The decision to test pw=12 next reflects a systematic exploration of the parameter space. The assistant had already established that pw=10 works at 38.9s/proof with 314.7 GiB. The question was whether pw=12 would improve throughput (by keeping the GPU more fully utilized) or whether it would hit the DDR5 memory bandwidth wall that had been identified in earlier phases ([msg 3161]). The assistant's phrasing — "let me first try pw=12 to see if the memory fix actually helps there" — shows they were aware that the answer was not predetermined.
The Broader Context
This message sits at the intersection of two optimization narratives. The first is the memory backpressure story: how careful design of semaphore gating and channel capacity can eliminate OOM conditions while preserving throughput. The second is the bandwidth wall story: the recognition that at some point, adding more parallelism doesn't help because the system hits fundamental hardware limits (DDR5 memory bandwidth contention).

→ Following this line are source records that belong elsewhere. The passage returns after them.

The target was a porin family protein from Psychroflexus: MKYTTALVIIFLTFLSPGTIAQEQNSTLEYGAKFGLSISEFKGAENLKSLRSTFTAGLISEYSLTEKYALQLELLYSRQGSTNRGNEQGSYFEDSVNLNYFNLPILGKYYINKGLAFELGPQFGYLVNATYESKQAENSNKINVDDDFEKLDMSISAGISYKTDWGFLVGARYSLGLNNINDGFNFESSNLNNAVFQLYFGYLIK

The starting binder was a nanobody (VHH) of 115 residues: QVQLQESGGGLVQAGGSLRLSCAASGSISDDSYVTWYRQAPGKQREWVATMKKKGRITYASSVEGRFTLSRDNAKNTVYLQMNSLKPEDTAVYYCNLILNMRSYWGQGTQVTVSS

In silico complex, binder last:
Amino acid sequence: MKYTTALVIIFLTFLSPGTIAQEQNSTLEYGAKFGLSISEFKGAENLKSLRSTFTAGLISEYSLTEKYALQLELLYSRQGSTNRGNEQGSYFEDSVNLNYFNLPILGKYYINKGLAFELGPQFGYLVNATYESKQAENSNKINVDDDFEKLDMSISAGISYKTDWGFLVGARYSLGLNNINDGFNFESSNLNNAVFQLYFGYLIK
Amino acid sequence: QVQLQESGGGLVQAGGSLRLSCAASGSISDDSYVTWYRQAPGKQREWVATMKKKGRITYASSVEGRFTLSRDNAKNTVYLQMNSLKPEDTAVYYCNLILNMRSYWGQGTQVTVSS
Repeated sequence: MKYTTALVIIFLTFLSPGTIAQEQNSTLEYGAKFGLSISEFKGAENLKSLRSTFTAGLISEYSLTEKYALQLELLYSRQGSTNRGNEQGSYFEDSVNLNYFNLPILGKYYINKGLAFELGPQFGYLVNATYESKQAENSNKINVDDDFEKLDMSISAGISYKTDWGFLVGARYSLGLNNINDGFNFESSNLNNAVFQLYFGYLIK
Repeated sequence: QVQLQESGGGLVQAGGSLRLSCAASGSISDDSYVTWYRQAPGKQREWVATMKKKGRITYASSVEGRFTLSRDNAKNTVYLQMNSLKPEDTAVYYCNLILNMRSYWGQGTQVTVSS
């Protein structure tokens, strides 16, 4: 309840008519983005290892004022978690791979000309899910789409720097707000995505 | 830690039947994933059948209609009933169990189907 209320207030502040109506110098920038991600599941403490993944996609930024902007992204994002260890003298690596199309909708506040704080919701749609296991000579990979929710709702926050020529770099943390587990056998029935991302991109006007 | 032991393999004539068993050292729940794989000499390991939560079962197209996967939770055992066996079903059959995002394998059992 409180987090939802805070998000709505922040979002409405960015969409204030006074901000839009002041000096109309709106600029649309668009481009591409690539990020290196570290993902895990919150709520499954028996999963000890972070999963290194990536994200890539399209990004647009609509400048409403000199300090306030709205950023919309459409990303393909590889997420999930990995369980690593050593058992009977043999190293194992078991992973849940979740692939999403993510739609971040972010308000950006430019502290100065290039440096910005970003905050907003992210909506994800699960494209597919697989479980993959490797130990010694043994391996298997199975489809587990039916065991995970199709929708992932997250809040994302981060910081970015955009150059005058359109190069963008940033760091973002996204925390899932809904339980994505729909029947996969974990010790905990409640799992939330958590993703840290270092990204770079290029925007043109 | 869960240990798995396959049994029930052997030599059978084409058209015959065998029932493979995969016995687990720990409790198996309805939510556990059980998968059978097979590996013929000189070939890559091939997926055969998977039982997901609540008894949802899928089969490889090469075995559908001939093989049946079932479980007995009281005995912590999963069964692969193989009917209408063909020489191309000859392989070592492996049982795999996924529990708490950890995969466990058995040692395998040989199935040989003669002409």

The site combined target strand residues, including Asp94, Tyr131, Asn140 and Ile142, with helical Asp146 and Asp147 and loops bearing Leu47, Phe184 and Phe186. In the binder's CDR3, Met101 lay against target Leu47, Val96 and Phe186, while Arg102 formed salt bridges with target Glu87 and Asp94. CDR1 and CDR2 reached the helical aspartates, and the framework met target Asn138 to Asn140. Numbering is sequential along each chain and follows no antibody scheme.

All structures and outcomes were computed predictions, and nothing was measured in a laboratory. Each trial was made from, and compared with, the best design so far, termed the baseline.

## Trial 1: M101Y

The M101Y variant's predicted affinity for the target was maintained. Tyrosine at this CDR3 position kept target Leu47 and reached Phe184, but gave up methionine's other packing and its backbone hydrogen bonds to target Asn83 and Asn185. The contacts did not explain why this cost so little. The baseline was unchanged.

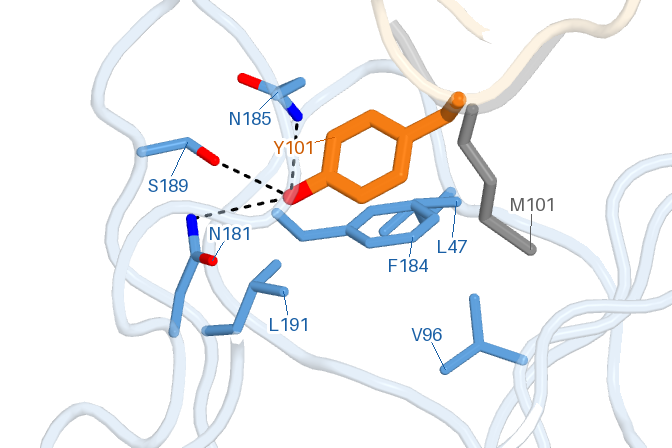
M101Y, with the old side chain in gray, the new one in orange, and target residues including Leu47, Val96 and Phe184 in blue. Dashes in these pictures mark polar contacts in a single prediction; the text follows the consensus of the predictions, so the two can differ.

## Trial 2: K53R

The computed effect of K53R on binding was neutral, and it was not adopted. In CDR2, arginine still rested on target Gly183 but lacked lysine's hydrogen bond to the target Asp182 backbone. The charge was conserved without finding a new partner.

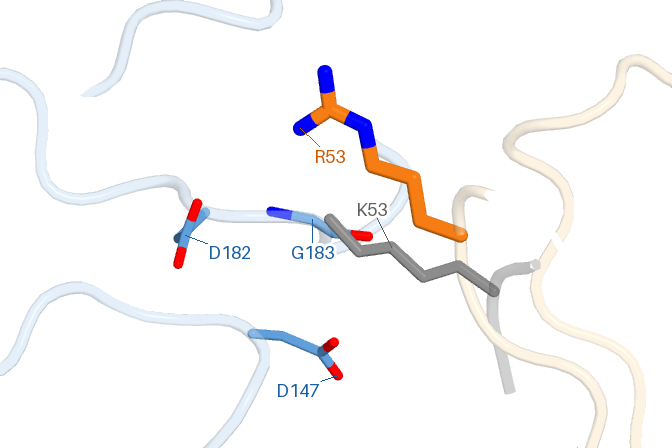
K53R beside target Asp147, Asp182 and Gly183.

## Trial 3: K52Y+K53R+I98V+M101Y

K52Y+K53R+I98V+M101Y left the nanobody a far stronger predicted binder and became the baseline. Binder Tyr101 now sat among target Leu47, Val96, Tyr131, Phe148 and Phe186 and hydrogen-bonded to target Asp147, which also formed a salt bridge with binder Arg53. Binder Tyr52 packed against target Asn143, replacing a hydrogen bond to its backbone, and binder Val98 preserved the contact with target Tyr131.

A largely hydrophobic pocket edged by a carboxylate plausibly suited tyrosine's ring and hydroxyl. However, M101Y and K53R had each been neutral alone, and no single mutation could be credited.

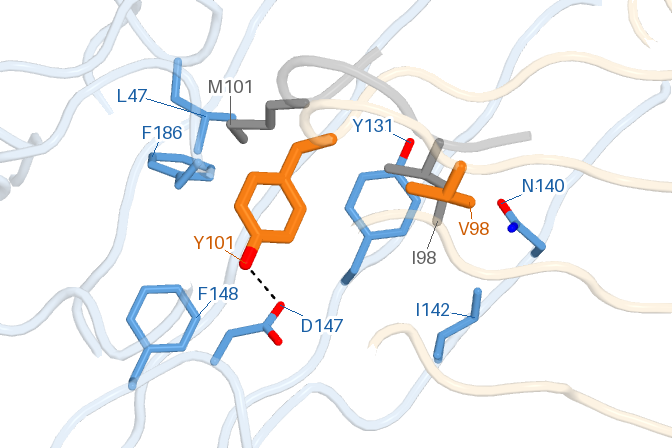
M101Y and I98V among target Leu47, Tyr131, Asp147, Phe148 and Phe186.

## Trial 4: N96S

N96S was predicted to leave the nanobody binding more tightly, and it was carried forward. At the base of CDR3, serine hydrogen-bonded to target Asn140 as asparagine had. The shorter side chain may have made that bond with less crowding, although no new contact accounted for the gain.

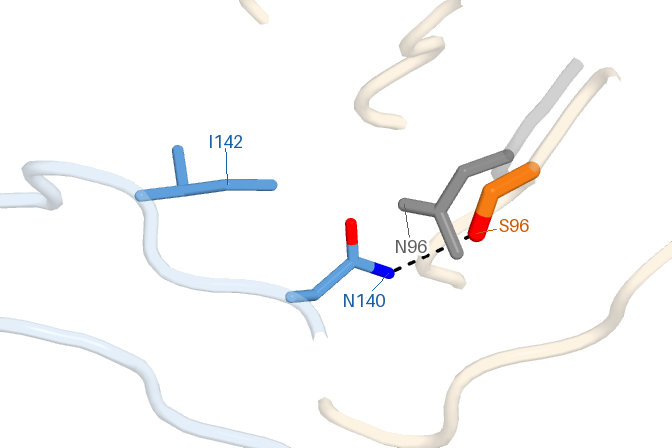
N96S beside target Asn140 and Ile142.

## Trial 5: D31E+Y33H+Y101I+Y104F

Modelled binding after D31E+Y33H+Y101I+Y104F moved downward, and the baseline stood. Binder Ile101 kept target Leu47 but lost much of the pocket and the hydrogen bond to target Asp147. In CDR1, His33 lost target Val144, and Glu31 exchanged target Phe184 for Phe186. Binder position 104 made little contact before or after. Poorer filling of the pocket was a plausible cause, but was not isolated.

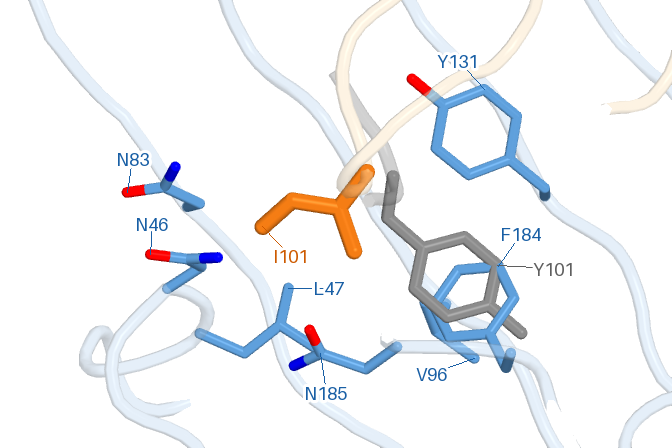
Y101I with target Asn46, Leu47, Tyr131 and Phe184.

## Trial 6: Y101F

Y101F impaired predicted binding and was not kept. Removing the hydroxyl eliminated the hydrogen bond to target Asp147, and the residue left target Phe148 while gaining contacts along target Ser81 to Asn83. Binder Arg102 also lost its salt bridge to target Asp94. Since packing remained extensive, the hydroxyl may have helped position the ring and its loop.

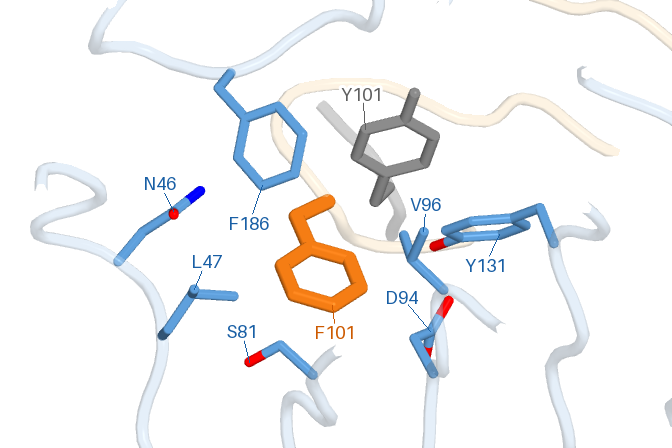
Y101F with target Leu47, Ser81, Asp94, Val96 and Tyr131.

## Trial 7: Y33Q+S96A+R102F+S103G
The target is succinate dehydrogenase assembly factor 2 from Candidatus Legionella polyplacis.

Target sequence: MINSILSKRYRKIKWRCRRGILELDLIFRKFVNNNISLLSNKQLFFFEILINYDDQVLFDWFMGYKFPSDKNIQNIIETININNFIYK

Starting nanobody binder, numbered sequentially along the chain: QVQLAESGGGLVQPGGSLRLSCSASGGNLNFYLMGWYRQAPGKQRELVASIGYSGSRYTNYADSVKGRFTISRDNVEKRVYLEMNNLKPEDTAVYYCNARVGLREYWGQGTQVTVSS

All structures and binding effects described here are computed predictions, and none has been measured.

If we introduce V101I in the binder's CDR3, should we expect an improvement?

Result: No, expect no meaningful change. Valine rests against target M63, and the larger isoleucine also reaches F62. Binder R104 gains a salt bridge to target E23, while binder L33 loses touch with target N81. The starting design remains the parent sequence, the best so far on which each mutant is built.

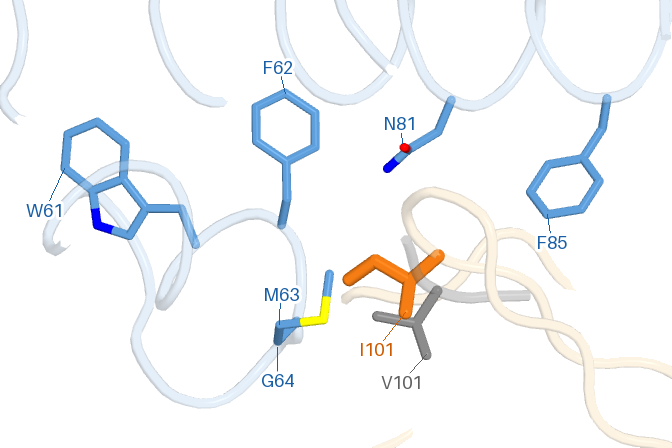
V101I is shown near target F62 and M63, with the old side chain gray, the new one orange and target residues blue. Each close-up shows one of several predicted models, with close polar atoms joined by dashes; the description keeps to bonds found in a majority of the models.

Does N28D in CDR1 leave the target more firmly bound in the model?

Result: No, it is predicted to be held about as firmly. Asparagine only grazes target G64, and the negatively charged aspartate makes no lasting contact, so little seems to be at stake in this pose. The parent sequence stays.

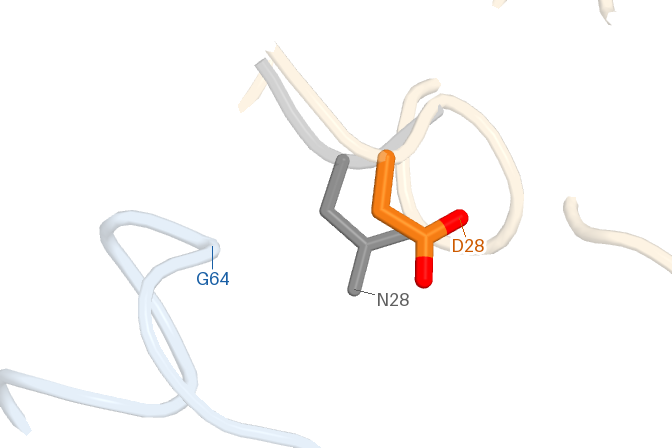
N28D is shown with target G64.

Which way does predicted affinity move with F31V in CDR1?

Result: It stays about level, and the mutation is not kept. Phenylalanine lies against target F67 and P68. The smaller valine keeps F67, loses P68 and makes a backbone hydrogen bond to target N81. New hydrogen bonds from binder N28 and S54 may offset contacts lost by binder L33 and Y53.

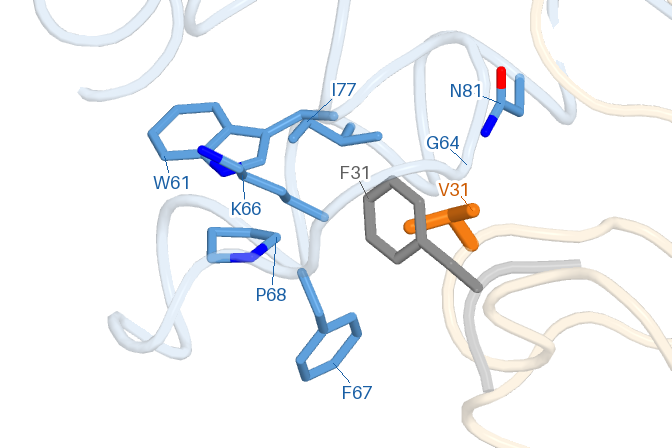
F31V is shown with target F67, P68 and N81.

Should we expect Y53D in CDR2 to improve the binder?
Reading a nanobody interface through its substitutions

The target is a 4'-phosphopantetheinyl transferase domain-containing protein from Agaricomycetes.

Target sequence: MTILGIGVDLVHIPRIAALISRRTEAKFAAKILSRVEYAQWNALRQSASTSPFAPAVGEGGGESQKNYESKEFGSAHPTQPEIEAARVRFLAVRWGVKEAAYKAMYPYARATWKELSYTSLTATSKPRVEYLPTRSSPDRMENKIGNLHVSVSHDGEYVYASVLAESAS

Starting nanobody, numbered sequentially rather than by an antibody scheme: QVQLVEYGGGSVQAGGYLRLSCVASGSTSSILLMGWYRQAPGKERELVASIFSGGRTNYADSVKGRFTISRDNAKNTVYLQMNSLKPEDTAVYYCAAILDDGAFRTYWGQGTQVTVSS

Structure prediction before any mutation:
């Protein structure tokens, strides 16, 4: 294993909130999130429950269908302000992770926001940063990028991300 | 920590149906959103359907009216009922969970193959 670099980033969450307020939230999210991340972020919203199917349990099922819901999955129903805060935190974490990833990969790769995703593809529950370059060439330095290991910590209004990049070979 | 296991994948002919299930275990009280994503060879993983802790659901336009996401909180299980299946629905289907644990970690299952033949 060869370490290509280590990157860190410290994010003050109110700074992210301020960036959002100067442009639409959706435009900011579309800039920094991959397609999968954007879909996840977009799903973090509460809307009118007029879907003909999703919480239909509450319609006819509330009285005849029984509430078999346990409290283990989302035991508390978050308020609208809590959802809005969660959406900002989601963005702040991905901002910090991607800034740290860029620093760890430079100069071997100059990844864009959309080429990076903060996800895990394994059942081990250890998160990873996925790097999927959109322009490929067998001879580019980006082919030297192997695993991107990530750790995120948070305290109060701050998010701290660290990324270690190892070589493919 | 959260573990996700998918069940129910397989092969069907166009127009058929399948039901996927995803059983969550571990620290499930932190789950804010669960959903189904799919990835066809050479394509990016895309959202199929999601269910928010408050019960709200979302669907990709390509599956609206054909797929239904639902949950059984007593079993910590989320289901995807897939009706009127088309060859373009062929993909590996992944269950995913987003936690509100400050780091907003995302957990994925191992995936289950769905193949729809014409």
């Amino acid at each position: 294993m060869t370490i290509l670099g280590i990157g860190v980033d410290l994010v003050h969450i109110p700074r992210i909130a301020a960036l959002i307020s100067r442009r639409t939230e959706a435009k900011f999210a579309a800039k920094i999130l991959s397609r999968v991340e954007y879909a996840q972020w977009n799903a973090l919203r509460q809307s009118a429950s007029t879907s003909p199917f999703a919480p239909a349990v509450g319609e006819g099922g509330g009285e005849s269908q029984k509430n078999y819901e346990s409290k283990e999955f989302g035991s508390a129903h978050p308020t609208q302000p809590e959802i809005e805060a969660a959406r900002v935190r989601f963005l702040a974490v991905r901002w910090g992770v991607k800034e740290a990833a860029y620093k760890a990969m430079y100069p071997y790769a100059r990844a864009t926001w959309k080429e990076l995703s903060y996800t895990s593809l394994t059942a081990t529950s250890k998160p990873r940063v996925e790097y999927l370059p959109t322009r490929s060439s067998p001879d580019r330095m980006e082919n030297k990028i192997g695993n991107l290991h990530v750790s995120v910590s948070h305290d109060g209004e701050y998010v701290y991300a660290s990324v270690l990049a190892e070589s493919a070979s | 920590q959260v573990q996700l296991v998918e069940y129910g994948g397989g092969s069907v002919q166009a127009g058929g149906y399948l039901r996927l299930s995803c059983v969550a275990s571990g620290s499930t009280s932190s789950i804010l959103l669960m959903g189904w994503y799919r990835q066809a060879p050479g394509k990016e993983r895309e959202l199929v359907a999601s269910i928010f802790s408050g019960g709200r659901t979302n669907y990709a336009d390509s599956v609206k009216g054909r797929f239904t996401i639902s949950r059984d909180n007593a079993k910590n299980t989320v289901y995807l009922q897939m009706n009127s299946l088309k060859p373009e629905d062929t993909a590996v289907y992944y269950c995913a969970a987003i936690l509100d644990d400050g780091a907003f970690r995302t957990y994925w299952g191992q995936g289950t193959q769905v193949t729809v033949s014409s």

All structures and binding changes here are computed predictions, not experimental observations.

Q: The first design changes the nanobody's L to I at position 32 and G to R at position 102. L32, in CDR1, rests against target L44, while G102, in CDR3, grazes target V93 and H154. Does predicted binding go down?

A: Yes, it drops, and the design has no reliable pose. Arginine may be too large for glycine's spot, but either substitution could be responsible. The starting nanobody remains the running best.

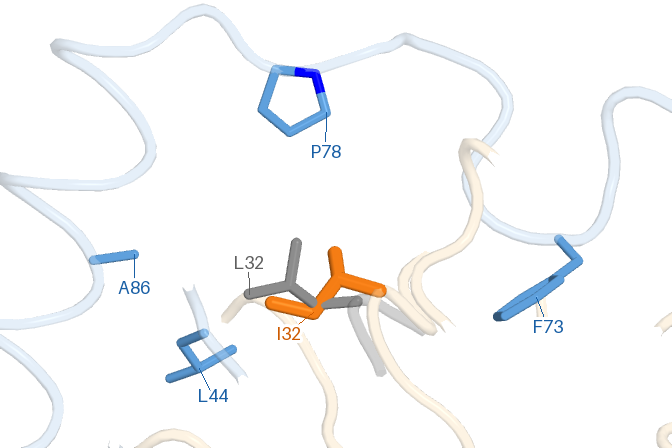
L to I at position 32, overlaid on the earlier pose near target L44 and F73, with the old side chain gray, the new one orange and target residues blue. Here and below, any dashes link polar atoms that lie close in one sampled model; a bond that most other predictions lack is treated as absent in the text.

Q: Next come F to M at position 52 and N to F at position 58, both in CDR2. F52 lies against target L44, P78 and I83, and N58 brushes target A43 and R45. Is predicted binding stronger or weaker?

The assistant's work on Phase 12 had already produced a 14.2% throughput improvement in single-worker mode. The memory backpressure fixes were necessary to make that improvement sustainable under production workloads. The pw=12 test would determine whether the optimization had reached its full potential or whether further architectural changes (like Phase 11's three memory-bandwidth interventions) would be needed to push beyond.
In the end, this single bash command — launching a daemon with a specific configuration — represents the culmination of a deep optimization journey. It is the moment of truth where weeks of reasoning, code changes, and debugging meet the empirical reality of the benchmark. The assistant's careful, methodical approach — forming hypotheses, testing them with minimal changes, measuring results, and iterating — is on full display in the messages leading up to this point. The pw=12 test would either validate the semaphore fix as the complete solution to the memory pressure problem, or reveal that further work was needed.